| What to produce |
Repeat nothing but the lines below running from the one containing "Expert: No, predicted affinity" to the one containing "Aspartate and leucine". Keep both end lines.

| Extracted records |

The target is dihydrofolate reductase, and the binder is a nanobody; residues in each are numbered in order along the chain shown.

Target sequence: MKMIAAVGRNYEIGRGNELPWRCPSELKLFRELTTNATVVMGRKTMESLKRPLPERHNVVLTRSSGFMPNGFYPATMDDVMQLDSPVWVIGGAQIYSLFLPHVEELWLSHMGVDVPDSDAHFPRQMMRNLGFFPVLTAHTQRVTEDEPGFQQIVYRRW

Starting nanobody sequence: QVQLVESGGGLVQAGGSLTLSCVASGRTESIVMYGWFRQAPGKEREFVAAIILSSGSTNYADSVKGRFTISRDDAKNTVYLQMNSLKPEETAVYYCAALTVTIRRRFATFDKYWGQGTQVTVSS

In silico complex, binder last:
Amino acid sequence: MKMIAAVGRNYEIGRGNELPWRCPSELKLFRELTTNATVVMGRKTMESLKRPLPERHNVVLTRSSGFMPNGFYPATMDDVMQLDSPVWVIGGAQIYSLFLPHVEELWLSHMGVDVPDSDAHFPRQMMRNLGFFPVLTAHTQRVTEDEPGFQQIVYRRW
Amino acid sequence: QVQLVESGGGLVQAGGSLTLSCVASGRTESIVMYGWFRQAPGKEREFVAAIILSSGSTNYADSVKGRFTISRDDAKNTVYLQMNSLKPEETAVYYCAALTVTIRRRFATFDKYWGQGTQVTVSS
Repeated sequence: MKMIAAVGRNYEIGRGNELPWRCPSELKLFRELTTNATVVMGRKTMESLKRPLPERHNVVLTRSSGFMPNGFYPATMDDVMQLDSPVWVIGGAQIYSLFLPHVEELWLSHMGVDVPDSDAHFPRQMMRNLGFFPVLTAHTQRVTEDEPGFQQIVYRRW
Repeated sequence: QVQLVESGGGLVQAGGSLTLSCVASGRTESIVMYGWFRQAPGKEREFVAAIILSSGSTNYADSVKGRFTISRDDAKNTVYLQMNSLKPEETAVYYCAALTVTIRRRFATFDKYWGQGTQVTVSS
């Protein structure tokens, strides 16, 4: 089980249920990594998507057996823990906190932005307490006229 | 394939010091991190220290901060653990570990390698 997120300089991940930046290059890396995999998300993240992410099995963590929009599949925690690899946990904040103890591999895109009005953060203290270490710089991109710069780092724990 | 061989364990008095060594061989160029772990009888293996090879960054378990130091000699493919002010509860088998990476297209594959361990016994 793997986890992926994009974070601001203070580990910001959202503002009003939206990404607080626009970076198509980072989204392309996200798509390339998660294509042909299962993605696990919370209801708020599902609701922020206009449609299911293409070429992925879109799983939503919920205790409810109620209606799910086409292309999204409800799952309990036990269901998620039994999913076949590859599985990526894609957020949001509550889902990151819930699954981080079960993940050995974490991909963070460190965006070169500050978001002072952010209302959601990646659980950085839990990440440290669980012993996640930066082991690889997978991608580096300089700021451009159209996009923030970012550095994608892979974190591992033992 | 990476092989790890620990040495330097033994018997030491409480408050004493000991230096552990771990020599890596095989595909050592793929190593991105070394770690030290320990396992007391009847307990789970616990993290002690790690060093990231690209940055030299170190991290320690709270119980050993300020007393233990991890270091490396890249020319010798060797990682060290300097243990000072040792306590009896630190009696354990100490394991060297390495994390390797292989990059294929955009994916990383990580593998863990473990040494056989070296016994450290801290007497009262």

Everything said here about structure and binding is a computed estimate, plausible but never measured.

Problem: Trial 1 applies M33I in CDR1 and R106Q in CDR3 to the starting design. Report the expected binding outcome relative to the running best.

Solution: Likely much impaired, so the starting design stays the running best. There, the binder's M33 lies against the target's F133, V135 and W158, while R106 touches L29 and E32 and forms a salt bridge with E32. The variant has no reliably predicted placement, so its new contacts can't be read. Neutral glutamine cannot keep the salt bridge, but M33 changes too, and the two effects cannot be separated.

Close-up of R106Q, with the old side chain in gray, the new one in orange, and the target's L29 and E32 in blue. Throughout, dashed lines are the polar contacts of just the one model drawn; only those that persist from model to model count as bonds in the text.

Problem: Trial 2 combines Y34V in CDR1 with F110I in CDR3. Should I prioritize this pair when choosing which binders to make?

---

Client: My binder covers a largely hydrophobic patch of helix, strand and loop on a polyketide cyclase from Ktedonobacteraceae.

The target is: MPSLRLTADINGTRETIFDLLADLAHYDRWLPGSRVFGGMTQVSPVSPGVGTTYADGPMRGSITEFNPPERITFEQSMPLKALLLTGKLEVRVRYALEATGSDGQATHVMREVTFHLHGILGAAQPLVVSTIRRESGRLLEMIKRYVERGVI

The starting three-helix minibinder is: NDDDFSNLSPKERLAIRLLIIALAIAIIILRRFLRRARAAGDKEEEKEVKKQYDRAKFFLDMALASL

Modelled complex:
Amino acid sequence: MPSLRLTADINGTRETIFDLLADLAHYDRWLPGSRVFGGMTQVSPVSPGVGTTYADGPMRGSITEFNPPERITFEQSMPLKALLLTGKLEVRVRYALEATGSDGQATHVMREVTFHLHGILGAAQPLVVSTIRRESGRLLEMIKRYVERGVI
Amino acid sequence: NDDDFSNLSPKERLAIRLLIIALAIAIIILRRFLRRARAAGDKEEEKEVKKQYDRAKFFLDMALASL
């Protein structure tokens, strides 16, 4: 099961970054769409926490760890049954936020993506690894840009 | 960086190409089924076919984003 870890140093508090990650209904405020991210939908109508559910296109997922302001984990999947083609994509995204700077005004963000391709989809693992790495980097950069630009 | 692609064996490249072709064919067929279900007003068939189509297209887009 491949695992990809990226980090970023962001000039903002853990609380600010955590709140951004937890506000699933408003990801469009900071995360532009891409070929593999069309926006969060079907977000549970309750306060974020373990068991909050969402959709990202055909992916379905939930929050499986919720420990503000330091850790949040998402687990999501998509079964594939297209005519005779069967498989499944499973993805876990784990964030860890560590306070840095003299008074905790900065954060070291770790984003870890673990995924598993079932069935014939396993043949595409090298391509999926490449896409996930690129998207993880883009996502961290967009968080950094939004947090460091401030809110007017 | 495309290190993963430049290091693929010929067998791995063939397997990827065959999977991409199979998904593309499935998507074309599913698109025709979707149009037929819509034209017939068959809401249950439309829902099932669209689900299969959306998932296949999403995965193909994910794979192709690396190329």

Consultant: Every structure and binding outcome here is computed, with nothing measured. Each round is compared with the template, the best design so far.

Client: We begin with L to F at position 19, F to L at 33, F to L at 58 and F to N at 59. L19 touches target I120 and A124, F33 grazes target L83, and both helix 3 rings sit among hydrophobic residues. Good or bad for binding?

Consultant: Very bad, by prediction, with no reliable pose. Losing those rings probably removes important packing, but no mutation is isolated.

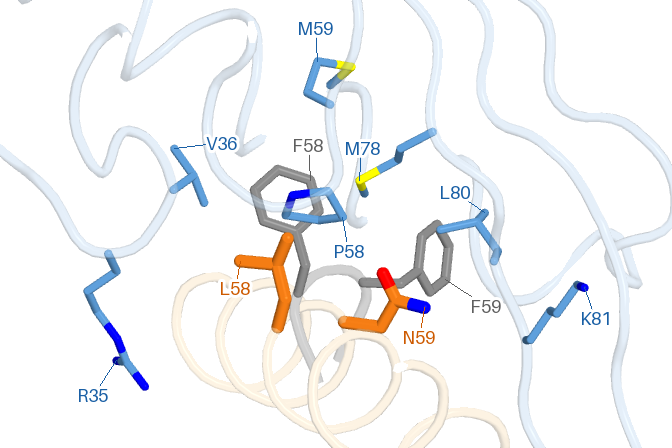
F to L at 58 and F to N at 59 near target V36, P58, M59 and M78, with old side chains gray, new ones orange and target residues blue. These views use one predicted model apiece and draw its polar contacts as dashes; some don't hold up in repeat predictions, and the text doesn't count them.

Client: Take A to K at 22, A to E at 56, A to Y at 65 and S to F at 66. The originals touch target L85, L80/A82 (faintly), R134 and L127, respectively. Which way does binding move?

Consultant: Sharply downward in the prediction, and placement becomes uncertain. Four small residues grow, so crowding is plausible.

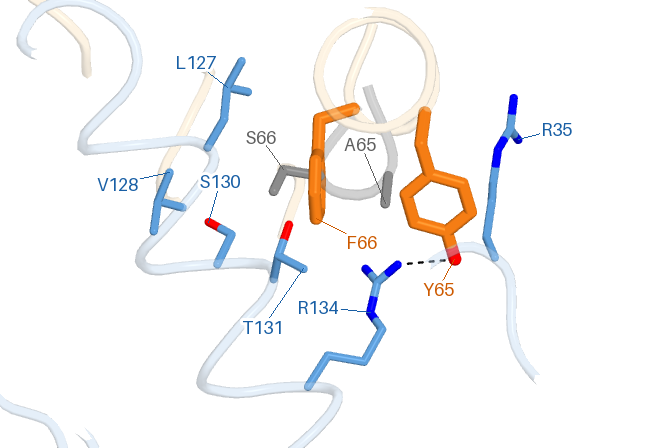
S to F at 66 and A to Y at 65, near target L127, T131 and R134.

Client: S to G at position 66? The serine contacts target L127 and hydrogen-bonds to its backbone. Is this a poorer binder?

--

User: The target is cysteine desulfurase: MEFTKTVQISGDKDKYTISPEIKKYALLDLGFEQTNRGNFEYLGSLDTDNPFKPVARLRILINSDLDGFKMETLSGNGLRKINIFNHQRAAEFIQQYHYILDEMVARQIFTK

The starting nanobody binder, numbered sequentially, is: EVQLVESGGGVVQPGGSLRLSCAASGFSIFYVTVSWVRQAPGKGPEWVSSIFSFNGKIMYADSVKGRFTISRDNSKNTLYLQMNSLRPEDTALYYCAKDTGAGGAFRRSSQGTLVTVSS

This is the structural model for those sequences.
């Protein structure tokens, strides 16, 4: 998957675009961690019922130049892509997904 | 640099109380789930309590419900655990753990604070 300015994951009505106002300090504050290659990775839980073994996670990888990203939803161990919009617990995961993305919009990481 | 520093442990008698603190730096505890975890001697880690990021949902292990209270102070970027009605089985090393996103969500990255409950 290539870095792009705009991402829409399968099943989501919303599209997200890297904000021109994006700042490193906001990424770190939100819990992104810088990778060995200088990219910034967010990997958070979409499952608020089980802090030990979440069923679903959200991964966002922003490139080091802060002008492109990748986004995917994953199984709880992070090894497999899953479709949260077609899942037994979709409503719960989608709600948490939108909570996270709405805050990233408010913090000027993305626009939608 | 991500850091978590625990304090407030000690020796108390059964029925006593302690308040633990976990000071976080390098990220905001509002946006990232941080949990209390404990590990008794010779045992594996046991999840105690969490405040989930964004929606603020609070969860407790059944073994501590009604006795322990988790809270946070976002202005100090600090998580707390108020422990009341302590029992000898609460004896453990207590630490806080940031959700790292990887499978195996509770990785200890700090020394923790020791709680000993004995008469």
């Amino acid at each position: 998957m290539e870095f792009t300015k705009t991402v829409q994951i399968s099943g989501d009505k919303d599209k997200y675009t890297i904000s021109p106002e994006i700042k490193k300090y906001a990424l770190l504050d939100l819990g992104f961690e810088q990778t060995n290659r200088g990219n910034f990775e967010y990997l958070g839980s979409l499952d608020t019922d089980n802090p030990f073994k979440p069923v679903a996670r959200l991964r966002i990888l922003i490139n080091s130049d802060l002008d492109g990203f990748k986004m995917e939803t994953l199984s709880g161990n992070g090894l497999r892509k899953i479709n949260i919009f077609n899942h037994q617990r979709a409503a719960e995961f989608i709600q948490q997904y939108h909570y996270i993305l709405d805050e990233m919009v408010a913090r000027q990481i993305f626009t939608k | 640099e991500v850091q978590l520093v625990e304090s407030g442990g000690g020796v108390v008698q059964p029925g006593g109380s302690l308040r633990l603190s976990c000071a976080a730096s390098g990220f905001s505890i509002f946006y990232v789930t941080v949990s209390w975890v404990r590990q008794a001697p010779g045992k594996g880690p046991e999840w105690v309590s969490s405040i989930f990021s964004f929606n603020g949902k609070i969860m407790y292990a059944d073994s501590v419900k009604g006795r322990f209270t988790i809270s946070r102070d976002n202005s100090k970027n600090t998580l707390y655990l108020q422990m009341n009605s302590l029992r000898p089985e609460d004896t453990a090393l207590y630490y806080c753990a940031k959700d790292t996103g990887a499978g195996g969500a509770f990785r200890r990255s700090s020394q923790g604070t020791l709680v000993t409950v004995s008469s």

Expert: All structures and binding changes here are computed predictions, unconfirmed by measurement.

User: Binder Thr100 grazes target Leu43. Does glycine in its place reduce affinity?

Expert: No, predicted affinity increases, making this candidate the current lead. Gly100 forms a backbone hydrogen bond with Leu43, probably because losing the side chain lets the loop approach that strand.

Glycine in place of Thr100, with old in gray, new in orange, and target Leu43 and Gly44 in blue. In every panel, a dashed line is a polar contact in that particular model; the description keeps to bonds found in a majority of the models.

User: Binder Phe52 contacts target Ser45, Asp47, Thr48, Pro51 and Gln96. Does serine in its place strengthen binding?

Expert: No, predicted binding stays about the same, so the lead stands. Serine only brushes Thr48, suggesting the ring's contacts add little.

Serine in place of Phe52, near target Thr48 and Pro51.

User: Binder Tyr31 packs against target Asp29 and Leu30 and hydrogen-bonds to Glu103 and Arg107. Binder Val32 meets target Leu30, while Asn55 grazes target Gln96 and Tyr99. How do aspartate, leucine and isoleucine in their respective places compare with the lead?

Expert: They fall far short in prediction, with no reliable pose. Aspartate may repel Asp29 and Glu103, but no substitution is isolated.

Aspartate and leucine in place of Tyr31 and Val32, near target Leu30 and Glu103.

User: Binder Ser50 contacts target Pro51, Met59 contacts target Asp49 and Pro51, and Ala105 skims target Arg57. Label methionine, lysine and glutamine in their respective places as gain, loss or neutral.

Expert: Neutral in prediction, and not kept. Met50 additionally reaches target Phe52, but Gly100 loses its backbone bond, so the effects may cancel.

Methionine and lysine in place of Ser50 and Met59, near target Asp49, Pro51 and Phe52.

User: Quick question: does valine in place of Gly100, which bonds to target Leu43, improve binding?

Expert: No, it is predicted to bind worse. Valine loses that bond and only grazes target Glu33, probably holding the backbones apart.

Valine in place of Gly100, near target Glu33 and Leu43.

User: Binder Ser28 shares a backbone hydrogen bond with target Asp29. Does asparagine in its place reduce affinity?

| Your solution |
Expert: No, predicted affinity increases, making this candidate the current lead. Gly100 forms a backbone hydrogen bond with Leu43, probably because losing the side chain lets the loop approach that strand.

Glycine in place of Thr100, with old in gray, new in orange, and target Leu43 and Gly44 in blue. In every panel, a dashed line is a polar contact in that particular model; the description keeps to bonds found in a majority of the models.

User: Binder Phe52 contacts target Ser45, Asp47, Thr48, Pro51 and Gln96. Does serine in its place strengthen binding?

Expert: No, predicted binding stays about the same, so the lead stands. Serine only brushes Thr48, suggesting the ring's contacts add little.

Serine in place of Phe52, near target Thr48 and Pro51.

User: Binder Tyr31 packs against target Asp29 and Leu30 and hydrogen-bonds to Glu103 and Arg107. Binder Val32 meets target Leu30, while Asn55 grazes target Gln96 and Tyr99. How do aspartate, leucine and isoleucine in their respective places compare with the lead?

Expert: They fall far short in prediction, with no reliable pose. Aspartate may repel Asp29 and Glu103, but no substitution is isolated.

Aspartate and leucine in place of Tyr31 and Val32, near target Leu30 and Glu103.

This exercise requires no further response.